Problem details: The lines you need are those holding the word "worse"; pull them from the material.
--- START ---
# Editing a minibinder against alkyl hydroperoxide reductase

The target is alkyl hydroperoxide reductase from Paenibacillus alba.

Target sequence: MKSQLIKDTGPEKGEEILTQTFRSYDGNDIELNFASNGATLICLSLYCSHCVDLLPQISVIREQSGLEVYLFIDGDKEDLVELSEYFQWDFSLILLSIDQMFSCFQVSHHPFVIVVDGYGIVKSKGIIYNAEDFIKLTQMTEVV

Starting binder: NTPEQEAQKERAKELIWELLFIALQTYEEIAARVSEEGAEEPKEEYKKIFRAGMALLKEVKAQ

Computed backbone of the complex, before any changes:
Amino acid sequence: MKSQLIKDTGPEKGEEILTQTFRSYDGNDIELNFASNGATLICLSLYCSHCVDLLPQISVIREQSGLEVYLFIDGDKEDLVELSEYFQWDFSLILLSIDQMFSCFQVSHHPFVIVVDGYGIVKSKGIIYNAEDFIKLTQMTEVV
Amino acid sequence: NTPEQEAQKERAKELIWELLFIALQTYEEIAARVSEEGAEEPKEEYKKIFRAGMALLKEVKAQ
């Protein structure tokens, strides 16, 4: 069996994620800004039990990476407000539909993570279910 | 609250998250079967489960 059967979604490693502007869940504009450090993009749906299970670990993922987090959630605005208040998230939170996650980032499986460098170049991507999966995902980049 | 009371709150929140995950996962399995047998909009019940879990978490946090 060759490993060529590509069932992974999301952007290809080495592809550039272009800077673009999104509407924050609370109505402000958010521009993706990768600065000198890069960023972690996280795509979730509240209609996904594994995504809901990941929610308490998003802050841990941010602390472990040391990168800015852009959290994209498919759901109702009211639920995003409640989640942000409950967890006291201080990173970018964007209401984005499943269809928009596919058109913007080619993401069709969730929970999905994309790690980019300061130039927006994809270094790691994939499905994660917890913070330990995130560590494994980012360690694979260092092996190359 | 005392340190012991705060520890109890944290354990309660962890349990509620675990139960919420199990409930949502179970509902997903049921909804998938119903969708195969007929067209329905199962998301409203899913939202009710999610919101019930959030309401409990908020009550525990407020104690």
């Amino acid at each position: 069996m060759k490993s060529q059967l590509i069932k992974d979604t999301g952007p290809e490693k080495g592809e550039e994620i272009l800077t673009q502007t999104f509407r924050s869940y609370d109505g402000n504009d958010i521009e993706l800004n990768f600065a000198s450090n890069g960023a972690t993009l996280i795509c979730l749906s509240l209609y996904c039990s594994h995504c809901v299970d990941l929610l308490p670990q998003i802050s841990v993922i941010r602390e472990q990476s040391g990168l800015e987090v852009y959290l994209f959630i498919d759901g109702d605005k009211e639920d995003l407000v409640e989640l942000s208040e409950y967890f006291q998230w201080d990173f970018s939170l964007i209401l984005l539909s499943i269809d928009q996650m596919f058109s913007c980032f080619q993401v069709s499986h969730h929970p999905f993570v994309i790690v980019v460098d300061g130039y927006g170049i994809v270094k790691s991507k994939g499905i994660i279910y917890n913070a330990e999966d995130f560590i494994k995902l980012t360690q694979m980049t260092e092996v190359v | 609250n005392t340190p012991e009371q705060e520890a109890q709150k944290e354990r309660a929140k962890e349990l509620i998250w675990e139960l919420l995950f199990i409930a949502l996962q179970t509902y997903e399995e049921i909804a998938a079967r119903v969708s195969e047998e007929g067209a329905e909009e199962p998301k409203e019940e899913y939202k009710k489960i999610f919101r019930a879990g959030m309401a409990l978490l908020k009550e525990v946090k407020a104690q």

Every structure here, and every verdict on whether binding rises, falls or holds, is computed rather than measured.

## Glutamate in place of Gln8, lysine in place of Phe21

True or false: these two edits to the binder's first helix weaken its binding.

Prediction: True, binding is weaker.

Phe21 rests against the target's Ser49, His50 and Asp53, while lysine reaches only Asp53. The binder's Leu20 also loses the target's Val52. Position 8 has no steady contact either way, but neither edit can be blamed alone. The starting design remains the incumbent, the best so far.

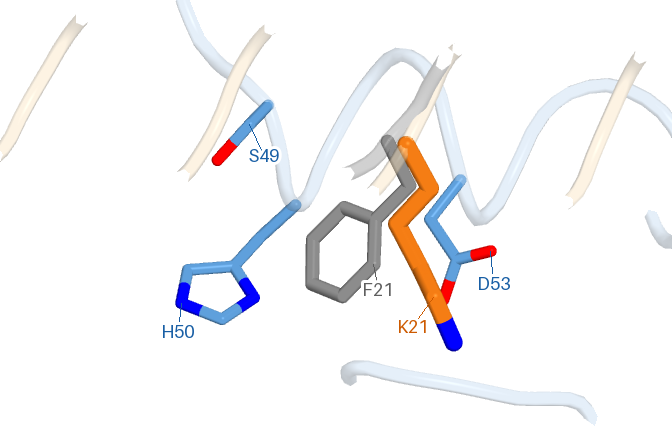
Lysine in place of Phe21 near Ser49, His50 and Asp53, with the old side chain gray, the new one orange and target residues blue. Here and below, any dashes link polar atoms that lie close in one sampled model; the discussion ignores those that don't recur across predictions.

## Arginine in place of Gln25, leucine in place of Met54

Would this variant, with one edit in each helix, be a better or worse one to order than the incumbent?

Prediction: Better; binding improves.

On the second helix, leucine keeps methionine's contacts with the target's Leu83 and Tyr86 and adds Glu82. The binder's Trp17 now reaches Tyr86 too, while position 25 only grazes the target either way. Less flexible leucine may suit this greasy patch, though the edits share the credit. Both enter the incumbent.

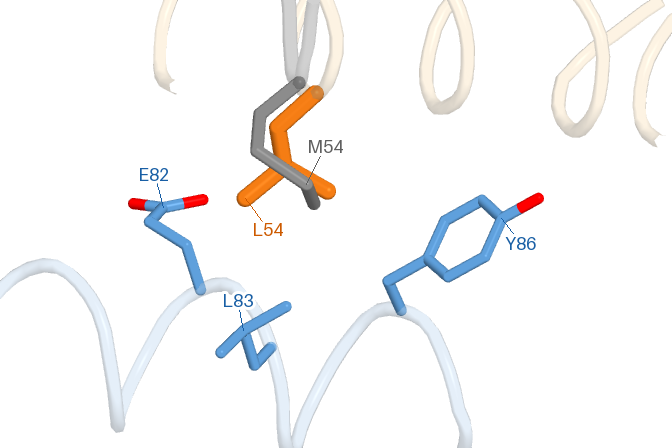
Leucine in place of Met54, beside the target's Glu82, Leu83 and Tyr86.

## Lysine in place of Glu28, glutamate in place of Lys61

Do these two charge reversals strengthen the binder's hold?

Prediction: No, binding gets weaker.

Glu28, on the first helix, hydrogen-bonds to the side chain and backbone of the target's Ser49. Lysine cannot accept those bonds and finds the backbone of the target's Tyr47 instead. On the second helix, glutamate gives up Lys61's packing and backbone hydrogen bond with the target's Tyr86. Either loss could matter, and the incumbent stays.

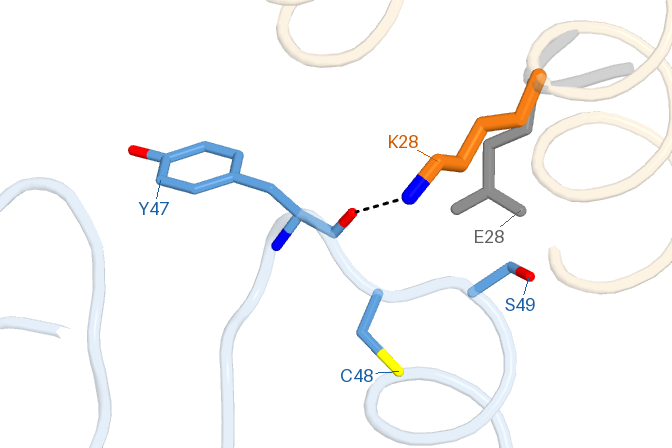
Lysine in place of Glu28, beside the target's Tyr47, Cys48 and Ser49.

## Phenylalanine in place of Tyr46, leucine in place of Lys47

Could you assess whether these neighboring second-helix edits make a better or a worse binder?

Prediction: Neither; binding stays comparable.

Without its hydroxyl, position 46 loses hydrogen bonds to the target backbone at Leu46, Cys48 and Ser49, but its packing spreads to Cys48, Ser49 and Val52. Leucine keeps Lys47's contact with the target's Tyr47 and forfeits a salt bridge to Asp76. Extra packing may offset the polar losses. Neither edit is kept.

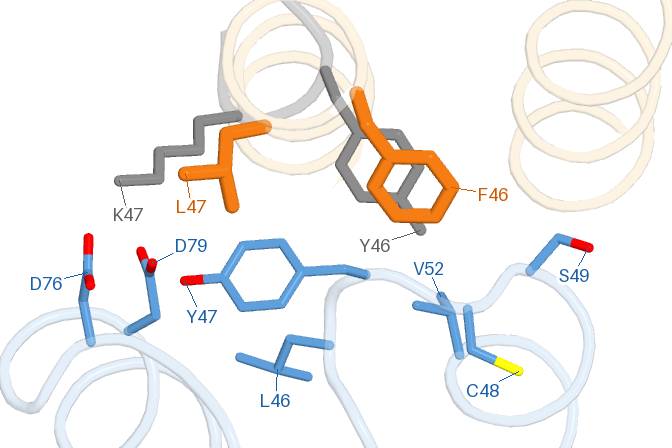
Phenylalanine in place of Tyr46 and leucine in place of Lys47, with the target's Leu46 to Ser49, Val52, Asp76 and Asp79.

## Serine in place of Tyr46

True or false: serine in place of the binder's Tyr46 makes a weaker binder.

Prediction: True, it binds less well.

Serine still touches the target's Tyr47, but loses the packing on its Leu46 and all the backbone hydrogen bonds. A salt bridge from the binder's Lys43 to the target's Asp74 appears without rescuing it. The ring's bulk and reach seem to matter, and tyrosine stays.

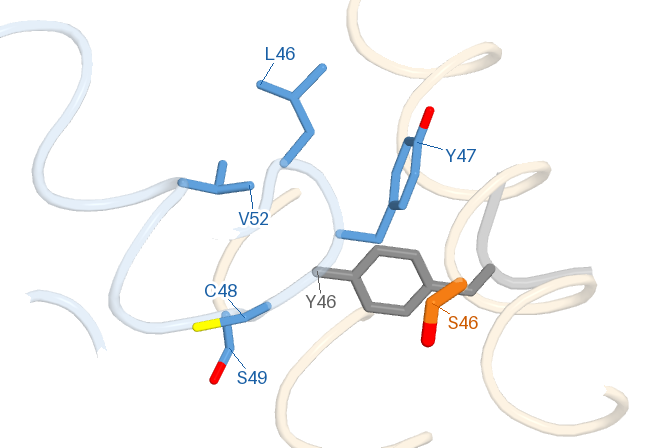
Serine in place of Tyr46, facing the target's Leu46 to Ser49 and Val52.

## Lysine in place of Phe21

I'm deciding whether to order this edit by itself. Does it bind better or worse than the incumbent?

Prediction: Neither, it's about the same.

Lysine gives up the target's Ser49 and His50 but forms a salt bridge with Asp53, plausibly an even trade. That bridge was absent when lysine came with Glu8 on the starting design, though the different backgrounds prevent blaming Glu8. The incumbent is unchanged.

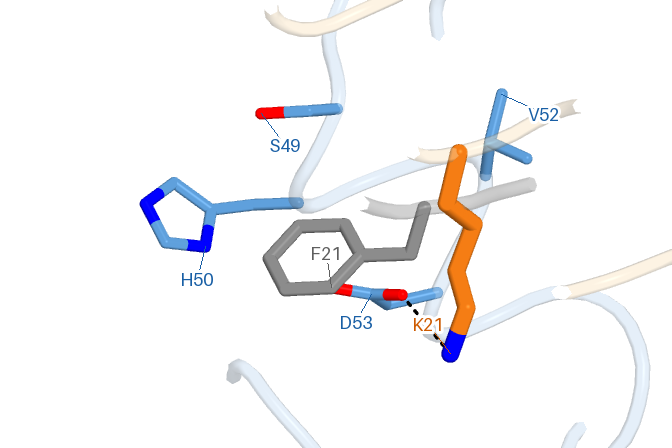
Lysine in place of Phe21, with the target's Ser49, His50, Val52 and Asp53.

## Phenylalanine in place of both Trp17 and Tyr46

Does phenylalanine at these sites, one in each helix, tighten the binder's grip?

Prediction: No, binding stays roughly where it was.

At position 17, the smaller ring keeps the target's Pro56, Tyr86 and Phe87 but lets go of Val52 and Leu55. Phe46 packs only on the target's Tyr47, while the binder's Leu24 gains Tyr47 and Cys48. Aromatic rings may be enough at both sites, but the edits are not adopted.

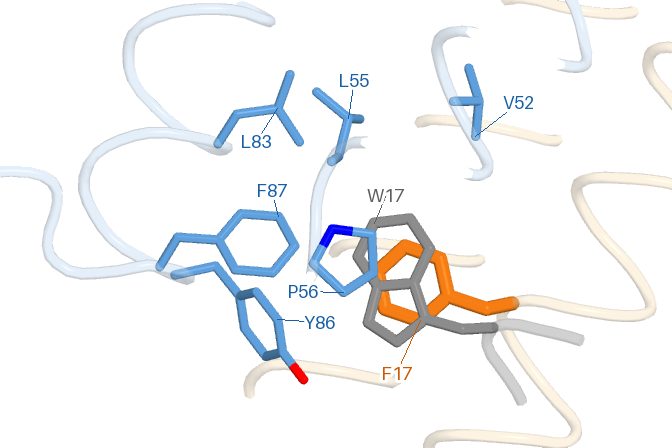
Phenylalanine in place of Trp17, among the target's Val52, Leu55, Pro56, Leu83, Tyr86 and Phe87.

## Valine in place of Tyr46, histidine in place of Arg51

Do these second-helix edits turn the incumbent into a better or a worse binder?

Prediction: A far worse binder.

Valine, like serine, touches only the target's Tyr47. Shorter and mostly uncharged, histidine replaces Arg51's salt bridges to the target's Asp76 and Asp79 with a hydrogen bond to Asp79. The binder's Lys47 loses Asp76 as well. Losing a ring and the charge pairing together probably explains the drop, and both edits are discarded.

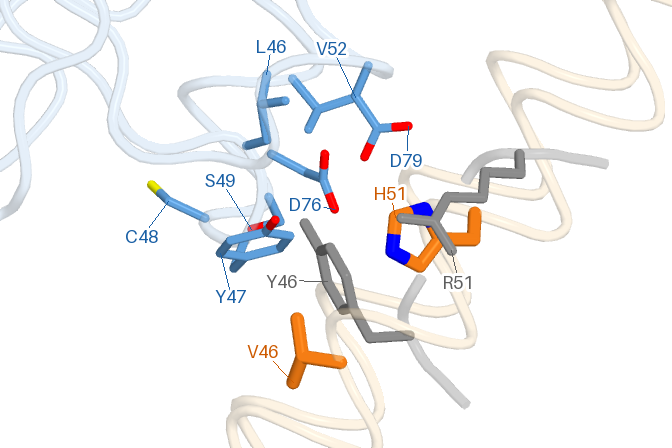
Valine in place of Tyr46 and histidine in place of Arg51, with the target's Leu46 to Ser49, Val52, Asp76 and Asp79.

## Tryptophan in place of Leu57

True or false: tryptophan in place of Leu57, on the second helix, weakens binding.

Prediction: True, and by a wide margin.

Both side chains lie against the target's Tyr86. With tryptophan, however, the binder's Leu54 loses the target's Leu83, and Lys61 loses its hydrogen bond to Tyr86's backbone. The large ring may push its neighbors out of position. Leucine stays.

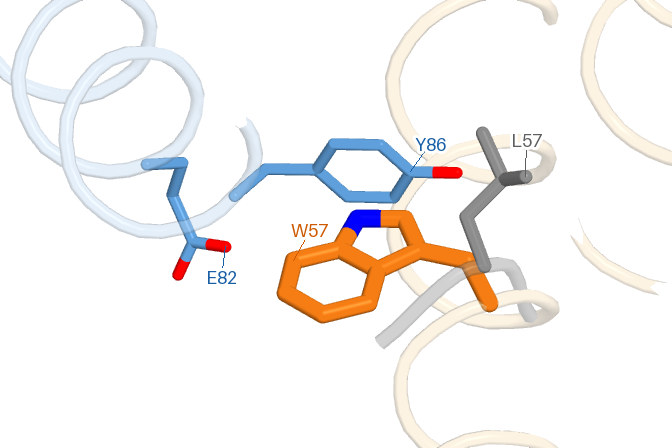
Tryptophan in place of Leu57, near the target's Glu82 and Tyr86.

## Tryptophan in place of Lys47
--- END ---
Expected output:
Would this variant, with one edit in each helix, be a better or worse one to order than the incumbent?
Could you assess whether these neighboring second-helix edits make a better or a worse binder?
I'm deciding whether to order this edit by itself. Does it bind better or worse than the incumbent?
Do these second-helix edits turn the incumbent into a better or a worse binder?
Prediction: A far worse binder.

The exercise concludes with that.